ATLANTA — Jordan Graft sees a lot of corruption, bad actors and fraudsters in the trucking industry.

“People used to be able to hire a carrier based on three emails, passing a rules assessment and an insurance certification and that’s just not possible anymore. The world’s just changed,” Graft, founder and CEO of Highway, said at FreightWaves’ Future of Supply Chain event.

Graft was joined on stage Wednesday by FreightWaves CEO Craig Fuller in a discussion titled “Trucking Fraud and Cybercrime Briefing.”

“We see fraud at almost every layer, whether it’s the insurance: Whether it’s the ELD layer, whether it’s email phishing, fraud is everywhere. They’re trying to get in at every point of access of a freight broker,” Graft said.


Dallas-based Highway is focused on solving the digital identity problem in the trucking industry. The firm aims to remove risk and friction between brokers and carriers by being an onboarding provider with a carrier identity engine.

Identity theft, double brokering and other types of fraud are costing the trucking industry over $100 million annually, according to experts.

Fraud and carrier identification must be addressed through layers of security, Graft said.

“You have to have a multilayered solution that’s looking at not just does this carrier pass my overall company’s rules assessment, but what type of freight am I willing to give that carrier?” Graft said. “That’s the evolution that I think is the most fundamentally changing of what Highway is. Now we’re saying, OK, they may pass, but this carrier doesn’t get access to consumer electronic loads out of Southern California, or they don’t get access to high-value loads for this shipper.”

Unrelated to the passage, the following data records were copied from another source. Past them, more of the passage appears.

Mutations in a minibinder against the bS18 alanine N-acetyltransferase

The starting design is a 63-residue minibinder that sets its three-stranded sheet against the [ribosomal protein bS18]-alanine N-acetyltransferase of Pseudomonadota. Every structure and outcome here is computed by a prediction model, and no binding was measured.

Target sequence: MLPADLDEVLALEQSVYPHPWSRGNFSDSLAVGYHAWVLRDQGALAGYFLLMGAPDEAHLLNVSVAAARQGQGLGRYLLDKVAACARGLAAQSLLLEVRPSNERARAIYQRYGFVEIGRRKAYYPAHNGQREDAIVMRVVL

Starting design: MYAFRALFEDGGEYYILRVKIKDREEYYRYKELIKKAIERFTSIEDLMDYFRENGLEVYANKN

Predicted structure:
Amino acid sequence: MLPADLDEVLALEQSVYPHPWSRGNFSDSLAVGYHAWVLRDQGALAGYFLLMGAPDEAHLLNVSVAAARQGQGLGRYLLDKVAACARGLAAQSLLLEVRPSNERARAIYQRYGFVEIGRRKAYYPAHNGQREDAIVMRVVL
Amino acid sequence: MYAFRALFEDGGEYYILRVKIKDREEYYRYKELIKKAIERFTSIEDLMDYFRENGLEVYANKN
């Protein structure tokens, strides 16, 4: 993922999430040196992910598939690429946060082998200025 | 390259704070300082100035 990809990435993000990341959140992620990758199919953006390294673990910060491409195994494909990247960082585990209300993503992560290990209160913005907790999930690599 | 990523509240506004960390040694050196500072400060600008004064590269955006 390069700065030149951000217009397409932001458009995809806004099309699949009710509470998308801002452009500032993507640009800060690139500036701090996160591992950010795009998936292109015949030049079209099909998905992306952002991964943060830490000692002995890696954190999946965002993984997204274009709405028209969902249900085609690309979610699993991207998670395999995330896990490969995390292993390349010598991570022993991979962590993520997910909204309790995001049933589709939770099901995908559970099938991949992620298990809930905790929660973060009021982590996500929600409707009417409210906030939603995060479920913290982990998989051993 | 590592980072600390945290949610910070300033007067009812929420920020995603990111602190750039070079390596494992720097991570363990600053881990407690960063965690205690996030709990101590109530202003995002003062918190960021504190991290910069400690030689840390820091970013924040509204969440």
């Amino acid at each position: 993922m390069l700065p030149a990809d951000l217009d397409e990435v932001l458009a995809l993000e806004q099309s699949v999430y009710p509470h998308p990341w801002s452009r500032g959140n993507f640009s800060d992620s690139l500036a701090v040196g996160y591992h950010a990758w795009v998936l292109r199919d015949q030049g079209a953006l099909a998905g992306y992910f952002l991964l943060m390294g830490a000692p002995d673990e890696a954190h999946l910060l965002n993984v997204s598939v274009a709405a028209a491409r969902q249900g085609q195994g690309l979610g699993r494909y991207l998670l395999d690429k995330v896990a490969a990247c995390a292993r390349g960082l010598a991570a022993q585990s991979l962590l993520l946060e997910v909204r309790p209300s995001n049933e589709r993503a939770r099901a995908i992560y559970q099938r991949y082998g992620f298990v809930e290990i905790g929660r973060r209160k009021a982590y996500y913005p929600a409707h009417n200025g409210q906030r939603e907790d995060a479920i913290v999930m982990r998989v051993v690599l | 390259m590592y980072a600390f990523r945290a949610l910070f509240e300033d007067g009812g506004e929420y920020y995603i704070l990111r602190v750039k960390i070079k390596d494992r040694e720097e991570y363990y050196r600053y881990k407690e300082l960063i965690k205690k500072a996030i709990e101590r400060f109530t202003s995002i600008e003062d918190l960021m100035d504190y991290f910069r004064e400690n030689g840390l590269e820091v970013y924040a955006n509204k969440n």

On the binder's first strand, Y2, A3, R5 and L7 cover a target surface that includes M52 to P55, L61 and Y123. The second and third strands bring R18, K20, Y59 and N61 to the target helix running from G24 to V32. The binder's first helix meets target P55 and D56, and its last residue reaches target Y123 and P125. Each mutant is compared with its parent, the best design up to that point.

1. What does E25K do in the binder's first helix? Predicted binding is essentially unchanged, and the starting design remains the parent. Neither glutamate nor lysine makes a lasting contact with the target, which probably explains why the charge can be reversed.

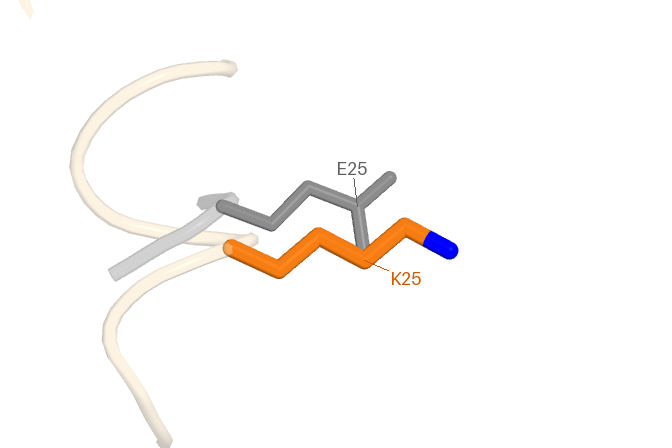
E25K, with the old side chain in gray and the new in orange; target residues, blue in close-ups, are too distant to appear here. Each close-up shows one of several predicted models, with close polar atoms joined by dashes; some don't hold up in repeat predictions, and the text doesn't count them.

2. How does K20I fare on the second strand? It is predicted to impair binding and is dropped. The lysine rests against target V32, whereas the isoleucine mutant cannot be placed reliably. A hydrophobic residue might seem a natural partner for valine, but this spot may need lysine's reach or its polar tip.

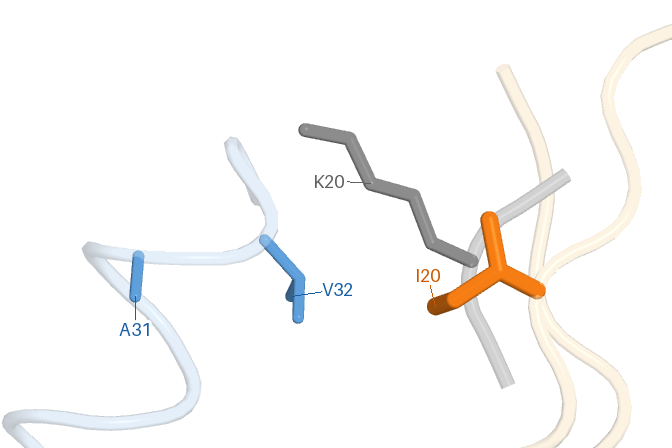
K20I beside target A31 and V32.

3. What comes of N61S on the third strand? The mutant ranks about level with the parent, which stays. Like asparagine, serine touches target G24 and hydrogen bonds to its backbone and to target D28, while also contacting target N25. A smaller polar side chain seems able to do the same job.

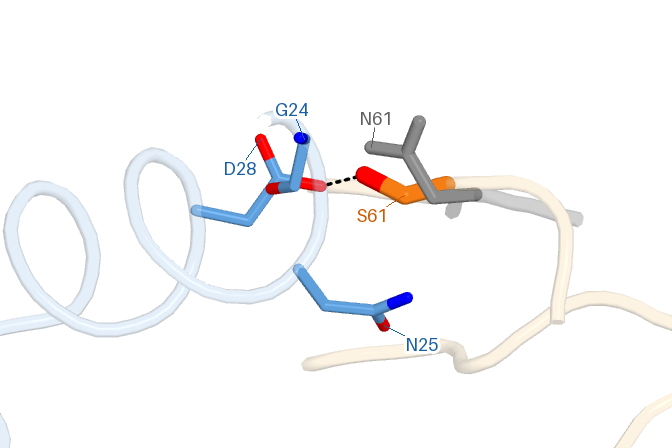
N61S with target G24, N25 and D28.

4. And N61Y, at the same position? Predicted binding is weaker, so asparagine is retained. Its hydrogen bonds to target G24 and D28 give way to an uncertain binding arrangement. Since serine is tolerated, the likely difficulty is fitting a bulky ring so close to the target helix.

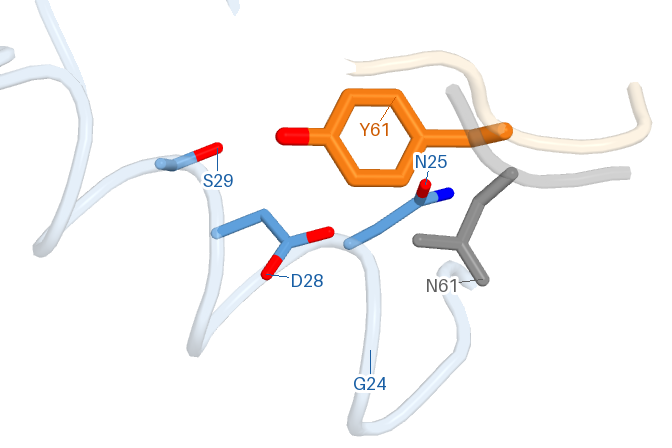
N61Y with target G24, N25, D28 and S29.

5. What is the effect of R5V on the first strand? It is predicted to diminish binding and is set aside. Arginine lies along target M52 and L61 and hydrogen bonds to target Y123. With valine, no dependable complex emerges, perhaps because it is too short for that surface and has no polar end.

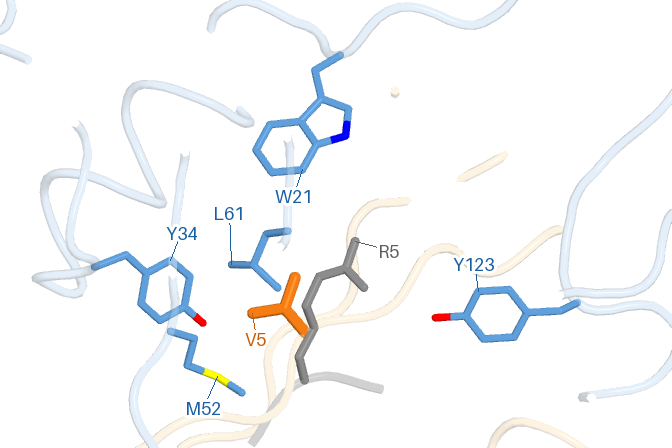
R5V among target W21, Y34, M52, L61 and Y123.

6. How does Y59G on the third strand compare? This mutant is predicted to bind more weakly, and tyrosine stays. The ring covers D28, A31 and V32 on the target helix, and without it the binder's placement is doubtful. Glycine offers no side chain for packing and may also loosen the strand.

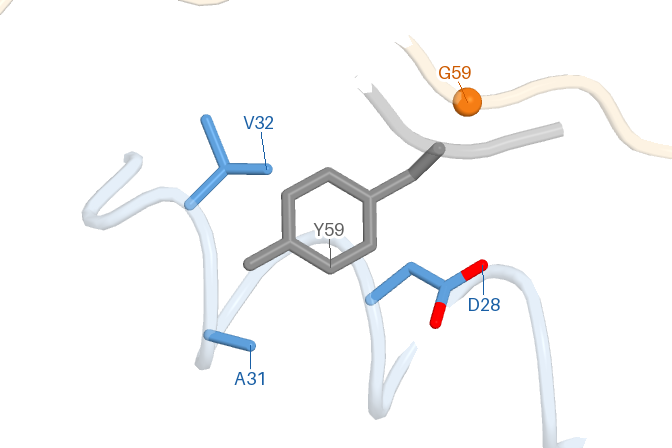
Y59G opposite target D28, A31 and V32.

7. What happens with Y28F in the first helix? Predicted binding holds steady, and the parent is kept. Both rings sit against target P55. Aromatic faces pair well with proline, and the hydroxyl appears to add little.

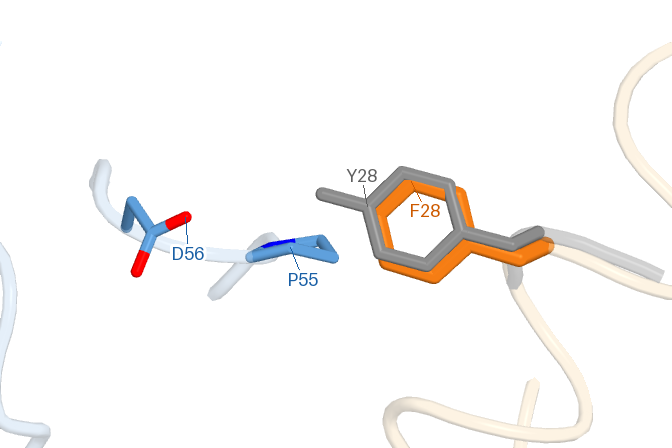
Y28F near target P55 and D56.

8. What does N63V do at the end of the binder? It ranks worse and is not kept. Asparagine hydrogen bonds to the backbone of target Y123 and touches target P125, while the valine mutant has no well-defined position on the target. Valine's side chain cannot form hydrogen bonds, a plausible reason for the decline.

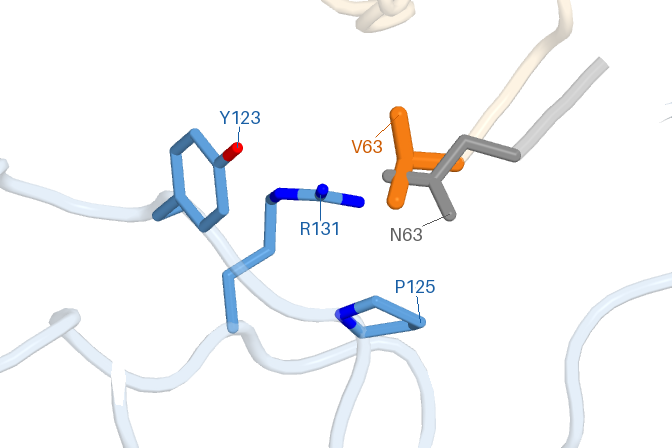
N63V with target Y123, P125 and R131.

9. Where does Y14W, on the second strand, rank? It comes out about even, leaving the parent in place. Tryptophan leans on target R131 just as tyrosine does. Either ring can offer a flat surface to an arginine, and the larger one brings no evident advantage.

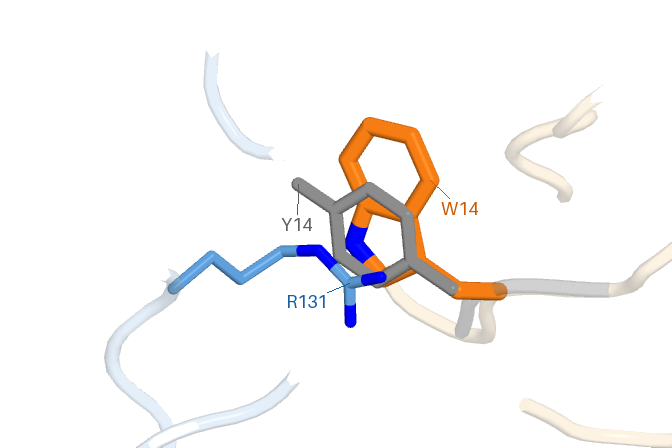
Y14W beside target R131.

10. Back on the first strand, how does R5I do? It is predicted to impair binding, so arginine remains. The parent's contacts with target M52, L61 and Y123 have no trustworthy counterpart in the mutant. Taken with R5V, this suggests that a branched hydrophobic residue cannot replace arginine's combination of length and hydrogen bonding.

He said security is about removing friction from the process of carrier-broker relationships.

“We allow brokers to do load level compliance and change the requirements, and that’s so important in this industry, in this market right now, because you have to reduce friction,” Graft said. “You can’t put friction on the entire business; you have to let certain things move really quickly, like your bottled water loads or your low-risk, low-value loads. Those need to be able to move quickly and not put a lot of friction on your carrier sales team to get those loads covered.”

A sense of security with high-value loads is important to brokers, Graft said.

“You want to focus your effort and energy and any compliance or risk function, you want to put that stuff in a matrix and focus on the ones that have the highest risk so that you don’t overly burden the entirety of the business,” he said. “How that relates to the freight brokers and their ability to serve shippers is that we think we make our brokers better. That’s our job. We don’t serve shippers. We don’t sell to shippers. We never will. We serve one master, and it’s really important that we make our brokers better and make them the hero.”